Debt Burden Ratio and Its Impact
Once your adjusted income is calculated, banks apply the UAE Central Bank’s Debt Burden Ratio (DBR) rule. This caps your total monthly debt obligations, including your mortgage, at 50% of your income.
For commission-based earners, this calculation is based on the reduced income figure (after averaging and discounting). As a result, your borrowing capacity may be lower compared to someone with a fully fixed salary of the same total earnings.
This ensures that even if your commission drops temporarily, you can still manage your loan repayments comfortably.
Documents Required for Commission Earners
To accurately assess your income, banks require detailed documentation that reflects your earnings over time. Transparency and consistency are critical in this process.
Common documents include:
- Salary certificate with breakdown of fixed and variable income
- Bank statements showing commission credits
- Payslips for the past several months
- Employment contract or offer letter
- Bonus or commission structure details (if available)
Providing complete and well-organized documents can significantly improve how your income is evaluated.
How Stability Improves Your Eligibility
One of the biggest factors banks look for is stability. Even if your income is variable, demonstrating consistency over time can strengthen your application.
Applicants who have been in the same role or company for a longer period are generally viewed more favorably. A proven track record of earning commissions regularly builds confidence in your ability to maintain income levels.
Frequent job changes or irregular earning patterns, on the other hand, may raise concerns for lenders.
Can You Increase Your Borrowing Capacity?
Yes, there are several ways earners can improve mortgage affordability for borrowers with commission based income and loan eligibility. While you cannot control how banks assess income, you can strengthen your overall financial profile.
Ways to improve eligibility:
- Maintain consistent commission earnings over time
- Reduce existing debts and liabilities
- Apply with a co-applicant who has stable income
- Increase your down payment to lower loan risk
- Keep a strong credit history with timely payments
These steps can help offset the perceived risk of variable income.
Challenges Faced by Commission-Based Borrowers
While it is entirely possible to secure a mortgage with commission-based income, there are certain challenges to be aware of. The most common issue is reduced income consideration, which can limit your maximum loan amount.

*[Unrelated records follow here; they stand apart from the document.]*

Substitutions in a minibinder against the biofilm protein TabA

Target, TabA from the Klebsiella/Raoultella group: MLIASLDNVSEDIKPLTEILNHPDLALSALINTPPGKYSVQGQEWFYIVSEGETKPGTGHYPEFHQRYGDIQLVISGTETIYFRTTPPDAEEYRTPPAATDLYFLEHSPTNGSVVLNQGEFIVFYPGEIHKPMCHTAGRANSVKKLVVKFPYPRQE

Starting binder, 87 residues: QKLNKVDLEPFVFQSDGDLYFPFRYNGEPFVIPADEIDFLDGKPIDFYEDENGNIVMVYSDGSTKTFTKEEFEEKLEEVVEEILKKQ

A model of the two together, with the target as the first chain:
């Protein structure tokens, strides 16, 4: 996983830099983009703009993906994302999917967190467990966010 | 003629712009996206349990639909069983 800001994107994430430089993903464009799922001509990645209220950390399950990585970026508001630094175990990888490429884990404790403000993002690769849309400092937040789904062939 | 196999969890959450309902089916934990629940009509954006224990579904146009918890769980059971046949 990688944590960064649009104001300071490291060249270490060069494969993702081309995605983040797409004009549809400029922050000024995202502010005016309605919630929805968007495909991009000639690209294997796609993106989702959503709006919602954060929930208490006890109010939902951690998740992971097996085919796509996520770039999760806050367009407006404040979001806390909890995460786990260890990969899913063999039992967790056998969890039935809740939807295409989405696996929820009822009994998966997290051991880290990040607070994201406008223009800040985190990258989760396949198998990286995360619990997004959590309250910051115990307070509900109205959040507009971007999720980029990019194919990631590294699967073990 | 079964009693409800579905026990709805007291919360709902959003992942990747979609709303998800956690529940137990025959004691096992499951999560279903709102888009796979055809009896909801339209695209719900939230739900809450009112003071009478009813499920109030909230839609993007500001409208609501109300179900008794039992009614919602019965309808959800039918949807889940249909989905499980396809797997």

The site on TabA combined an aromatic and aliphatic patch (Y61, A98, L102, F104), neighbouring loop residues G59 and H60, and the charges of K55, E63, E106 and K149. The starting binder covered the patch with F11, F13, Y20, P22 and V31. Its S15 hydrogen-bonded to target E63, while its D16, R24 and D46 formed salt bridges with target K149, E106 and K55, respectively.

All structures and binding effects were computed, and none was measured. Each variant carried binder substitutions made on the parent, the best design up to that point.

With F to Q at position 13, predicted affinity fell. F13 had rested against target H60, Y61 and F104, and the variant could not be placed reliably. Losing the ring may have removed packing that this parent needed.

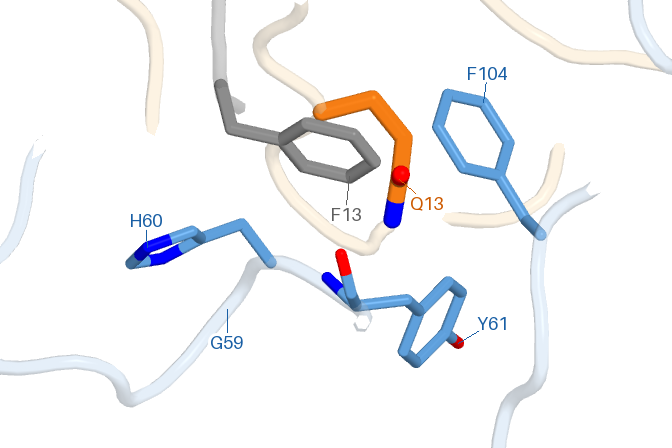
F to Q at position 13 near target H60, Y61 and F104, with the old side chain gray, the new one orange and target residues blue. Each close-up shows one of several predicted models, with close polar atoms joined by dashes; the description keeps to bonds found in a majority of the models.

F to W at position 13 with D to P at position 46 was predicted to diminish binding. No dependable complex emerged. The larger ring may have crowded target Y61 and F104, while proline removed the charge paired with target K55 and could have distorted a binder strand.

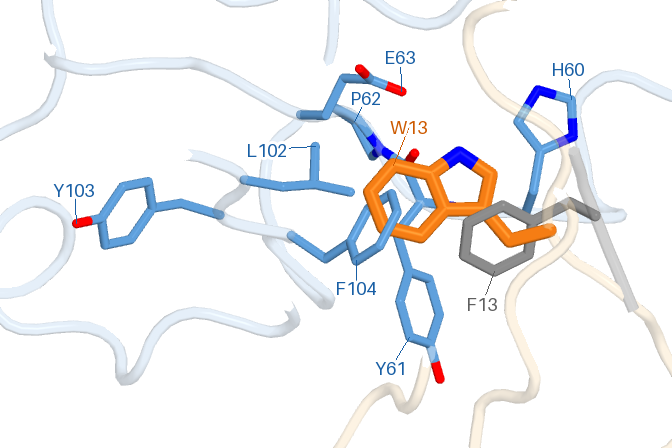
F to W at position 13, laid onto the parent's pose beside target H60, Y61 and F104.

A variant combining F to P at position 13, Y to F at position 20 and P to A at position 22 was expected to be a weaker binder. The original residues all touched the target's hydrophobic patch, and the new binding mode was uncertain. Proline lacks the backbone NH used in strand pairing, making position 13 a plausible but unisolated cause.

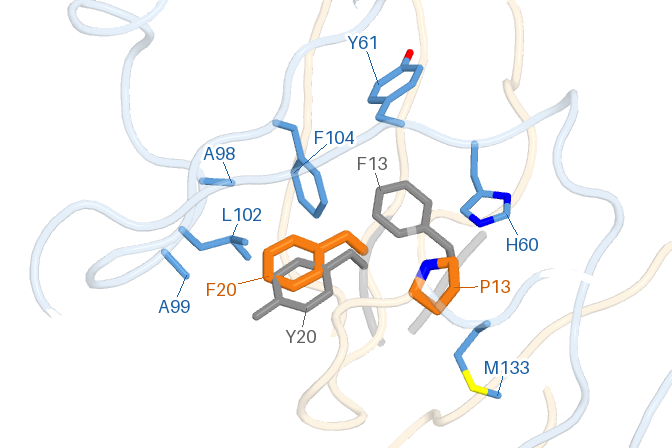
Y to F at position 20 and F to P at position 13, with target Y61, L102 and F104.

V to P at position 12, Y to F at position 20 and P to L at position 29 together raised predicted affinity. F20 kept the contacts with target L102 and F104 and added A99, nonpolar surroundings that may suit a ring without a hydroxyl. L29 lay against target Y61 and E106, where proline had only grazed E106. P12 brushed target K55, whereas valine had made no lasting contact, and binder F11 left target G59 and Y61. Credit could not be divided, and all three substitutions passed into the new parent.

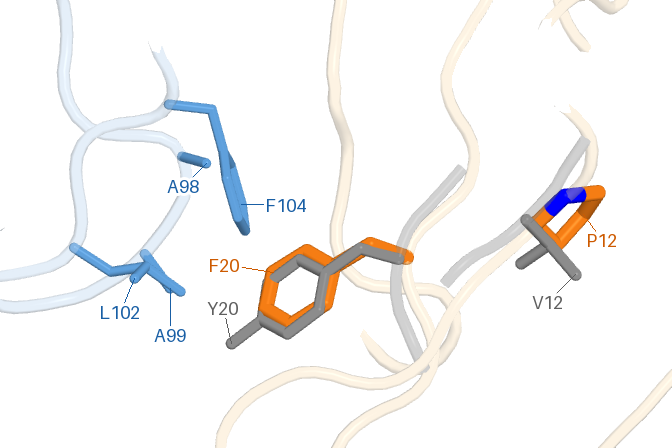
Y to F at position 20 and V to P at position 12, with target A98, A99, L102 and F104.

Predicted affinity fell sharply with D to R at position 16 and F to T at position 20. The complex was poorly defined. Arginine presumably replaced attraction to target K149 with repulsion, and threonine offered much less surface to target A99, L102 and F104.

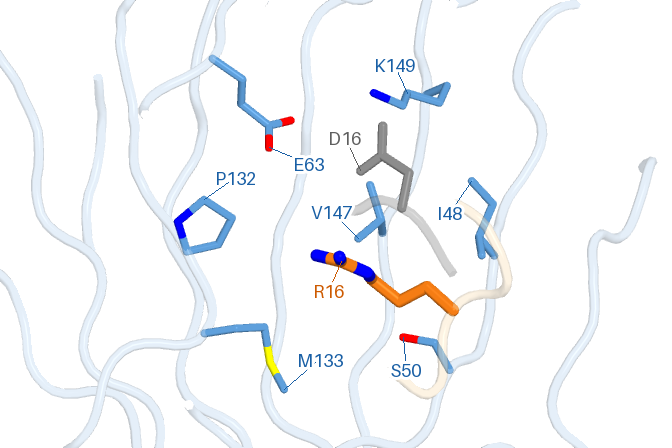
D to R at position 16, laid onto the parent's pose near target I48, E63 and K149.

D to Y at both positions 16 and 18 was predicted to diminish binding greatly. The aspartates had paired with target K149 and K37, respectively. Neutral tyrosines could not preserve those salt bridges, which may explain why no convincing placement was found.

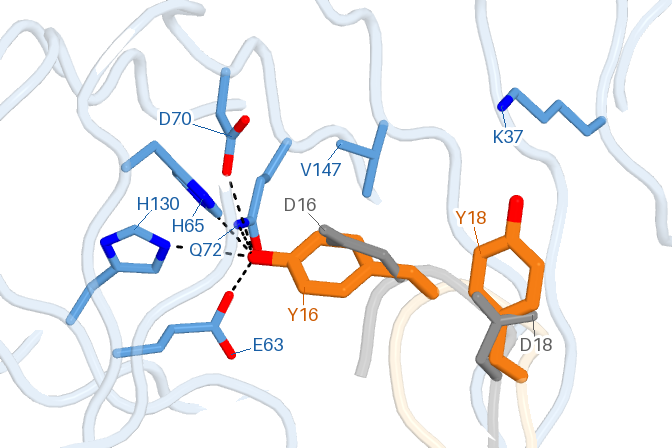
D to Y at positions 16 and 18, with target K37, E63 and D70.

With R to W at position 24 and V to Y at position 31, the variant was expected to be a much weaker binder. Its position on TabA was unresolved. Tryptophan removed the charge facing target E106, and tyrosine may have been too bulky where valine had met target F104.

Additionally, the approval process may take longer, as banks conduct more detailed income verification. Some lenders may also have stricter internal policies, making it harder to qualify compared to fixed-salary applicants.
Understanding these challenges in advance allows you to prepare better and avoid surprises during the application process.
Also Read: Top 10 Best Mortgage Brokers (Home Loan Providers) in Dubai, UAE
Why Choosing the Right Bank Matters
Not all banks in Dubai assess commission income in the same way. Some lenders are more flexible and may consider a higher percentage of variable income, especially for experienced professionals with strong financial profiles.
This variation makes it important to compare options rather than applying blindly. Choosing the right lender can make a significant difference in both your eligibility and loan terms.
For applicants navigating these complexities, working with a Mortgage broker in Dubai can be highly beneficial. Brokers understand how different banks assess commission income and can guide you toward lenders that are more suited to your financial profile.
Final Thoughts: Turning Variable Income into Opportunity
Commission-based income doesn’t have to be a barrier to owning property in Dubai. While banks take a cautious approach, they also recognize the earning potential of such professionals.
By maintaining income consistency, organizing your financial records, and understanding how mortgage affordability for borrowers is calculated, you can position yourself as a strong applicant. With the right preparation and guidance, securing a mortgage, even with variable income, becomes a realistic and achievable goal.